### REQUIRED WORK
Among the entries below, find the lines with the word "antibody" and return them.

[Records excerpted from a collection]
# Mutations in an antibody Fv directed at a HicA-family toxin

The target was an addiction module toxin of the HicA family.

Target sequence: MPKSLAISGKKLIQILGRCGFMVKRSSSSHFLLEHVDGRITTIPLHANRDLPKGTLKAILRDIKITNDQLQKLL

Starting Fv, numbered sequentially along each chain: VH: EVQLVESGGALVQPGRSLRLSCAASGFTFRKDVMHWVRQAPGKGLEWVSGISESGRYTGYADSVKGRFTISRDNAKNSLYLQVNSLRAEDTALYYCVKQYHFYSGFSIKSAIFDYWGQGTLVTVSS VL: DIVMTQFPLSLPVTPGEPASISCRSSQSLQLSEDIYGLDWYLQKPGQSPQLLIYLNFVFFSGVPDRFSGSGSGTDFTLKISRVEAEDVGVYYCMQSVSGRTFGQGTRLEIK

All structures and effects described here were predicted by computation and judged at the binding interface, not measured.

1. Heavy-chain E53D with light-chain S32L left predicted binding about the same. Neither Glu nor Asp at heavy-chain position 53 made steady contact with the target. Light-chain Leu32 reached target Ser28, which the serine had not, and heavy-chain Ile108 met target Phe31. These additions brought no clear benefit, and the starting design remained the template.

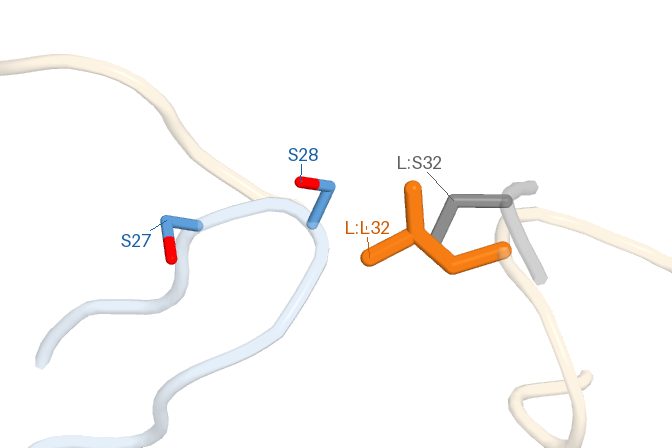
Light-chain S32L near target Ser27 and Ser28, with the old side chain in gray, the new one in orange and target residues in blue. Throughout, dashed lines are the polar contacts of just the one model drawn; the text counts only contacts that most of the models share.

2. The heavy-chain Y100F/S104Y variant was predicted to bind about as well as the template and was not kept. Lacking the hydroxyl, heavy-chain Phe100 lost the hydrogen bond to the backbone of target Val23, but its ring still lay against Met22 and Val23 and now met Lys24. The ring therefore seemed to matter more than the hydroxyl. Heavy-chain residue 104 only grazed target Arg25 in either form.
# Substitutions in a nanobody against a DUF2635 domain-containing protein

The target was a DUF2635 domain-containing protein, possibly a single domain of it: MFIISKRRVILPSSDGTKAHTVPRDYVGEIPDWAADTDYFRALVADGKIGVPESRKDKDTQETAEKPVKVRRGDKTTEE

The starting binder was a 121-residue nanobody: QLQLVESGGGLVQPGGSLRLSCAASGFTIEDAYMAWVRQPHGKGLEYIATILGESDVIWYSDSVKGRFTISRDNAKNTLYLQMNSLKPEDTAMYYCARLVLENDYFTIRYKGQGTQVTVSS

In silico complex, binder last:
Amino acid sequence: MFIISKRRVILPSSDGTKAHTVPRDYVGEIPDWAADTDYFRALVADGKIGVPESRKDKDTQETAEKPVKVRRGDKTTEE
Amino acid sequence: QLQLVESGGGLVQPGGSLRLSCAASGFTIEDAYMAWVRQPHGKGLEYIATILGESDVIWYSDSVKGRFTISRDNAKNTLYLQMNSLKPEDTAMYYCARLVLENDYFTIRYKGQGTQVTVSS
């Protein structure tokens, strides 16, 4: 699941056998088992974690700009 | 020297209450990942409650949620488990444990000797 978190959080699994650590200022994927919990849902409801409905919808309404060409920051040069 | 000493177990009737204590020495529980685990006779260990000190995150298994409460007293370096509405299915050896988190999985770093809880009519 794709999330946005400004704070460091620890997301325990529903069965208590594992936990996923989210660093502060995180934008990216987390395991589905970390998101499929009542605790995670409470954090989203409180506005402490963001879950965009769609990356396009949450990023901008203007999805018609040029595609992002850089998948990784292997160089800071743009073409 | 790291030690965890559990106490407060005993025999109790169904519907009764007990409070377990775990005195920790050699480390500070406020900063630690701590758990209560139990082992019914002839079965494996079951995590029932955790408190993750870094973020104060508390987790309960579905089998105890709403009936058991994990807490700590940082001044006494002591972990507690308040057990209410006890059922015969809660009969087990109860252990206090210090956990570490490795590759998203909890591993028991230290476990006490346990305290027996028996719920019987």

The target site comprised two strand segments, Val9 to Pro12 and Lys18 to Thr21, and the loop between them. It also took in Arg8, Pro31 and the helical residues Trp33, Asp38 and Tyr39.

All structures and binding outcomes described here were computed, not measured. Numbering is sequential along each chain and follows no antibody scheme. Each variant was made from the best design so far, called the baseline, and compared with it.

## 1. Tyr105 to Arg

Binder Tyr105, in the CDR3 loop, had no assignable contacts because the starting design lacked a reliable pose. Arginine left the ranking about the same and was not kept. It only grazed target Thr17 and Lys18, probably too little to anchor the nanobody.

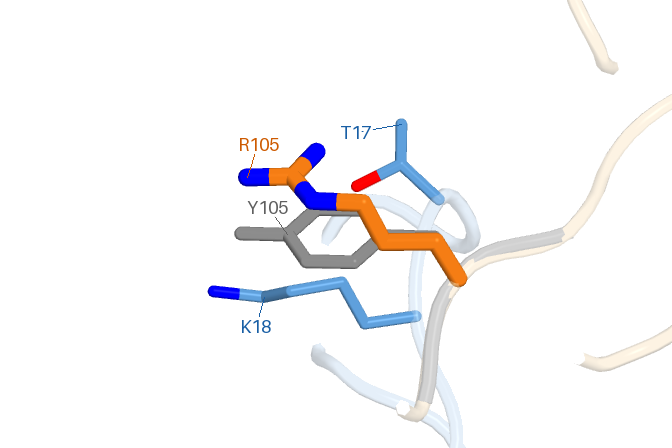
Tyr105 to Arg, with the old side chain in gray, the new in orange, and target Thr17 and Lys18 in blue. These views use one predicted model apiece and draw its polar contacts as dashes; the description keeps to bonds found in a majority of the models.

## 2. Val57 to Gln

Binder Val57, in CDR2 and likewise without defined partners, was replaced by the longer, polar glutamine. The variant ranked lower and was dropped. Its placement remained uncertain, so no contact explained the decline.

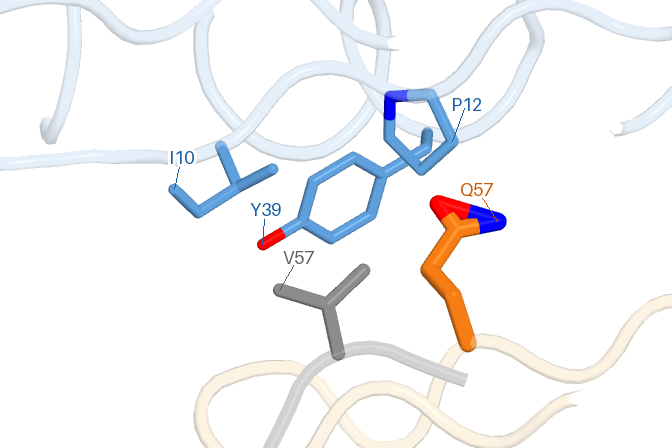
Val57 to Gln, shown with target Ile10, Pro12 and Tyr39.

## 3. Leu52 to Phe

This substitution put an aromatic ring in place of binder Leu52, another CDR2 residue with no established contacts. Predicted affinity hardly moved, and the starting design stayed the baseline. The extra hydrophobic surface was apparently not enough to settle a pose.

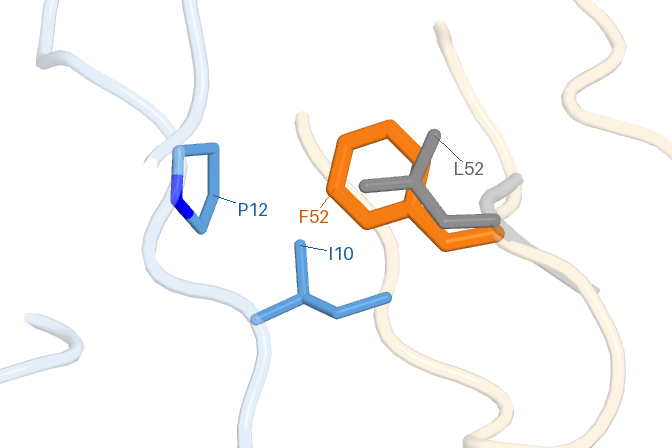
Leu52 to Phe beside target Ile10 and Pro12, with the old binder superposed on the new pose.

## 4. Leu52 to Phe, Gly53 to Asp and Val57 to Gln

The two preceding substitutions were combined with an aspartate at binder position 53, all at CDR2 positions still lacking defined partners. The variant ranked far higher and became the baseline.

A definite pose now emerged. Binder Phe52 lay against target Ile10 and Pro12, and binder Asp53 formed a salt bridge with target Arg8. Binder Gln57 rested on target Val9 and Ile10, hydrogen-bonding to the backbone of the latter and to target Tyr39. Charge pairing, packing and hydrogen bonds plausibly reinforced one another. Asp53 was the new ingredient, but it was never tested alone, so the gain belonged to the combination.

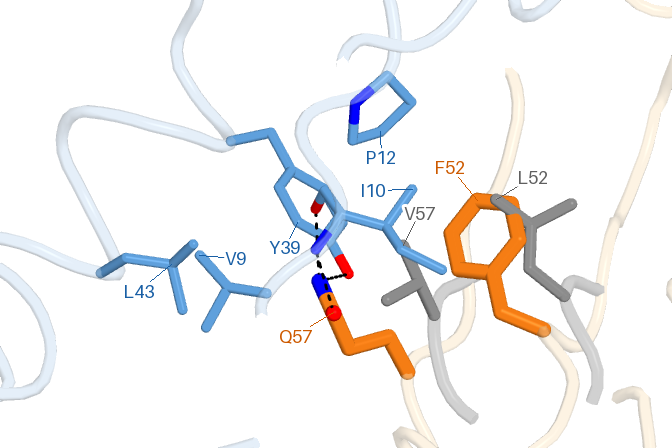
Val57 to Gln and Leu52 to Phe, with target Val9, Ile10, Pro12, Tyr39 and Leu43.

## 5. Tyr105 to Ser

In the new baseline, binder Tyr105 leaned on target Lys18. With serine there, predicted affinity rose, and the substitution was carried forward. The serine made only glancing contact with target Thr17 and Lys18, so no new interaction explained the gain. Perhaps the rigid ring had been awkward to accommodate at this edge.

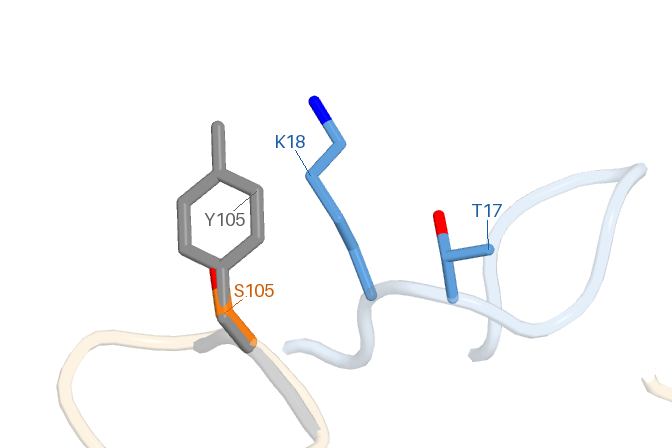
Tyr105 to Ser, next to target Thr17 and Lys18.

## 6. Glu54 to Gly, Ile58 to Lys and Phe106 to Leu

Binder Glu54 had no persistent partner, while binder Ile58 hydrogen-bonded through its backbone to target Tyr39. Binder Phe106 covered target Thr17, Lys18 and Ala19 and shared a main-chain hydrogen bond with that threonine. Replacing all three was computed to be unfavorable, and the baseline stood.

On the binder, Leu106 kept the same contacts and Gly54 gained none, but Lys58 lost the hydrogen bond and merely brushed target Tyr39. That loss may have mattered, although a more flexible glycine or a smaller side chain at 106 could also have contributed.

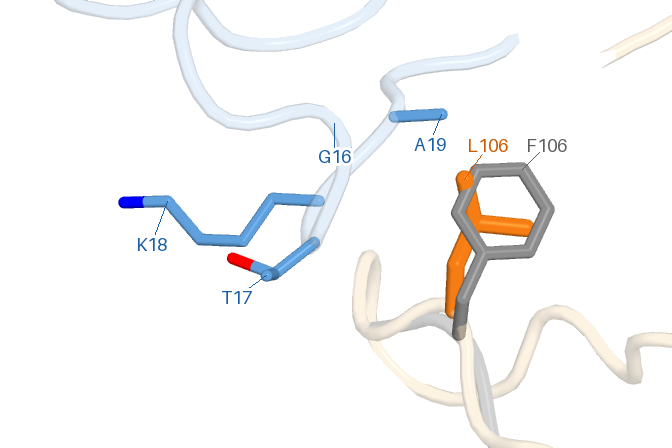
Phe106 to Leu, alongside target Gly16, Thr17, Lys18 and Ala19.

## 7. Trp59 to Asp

### RESPONSE TO THE TASK
# Mutations in an antibody Fv directed at a HicA-family toxin
All structures and binding outcomes described here were computed, not measured. Numbering is sequential along each chain and follows no antibody scheme. Each variant was made from the best design so far, called the baseline, and compared with it.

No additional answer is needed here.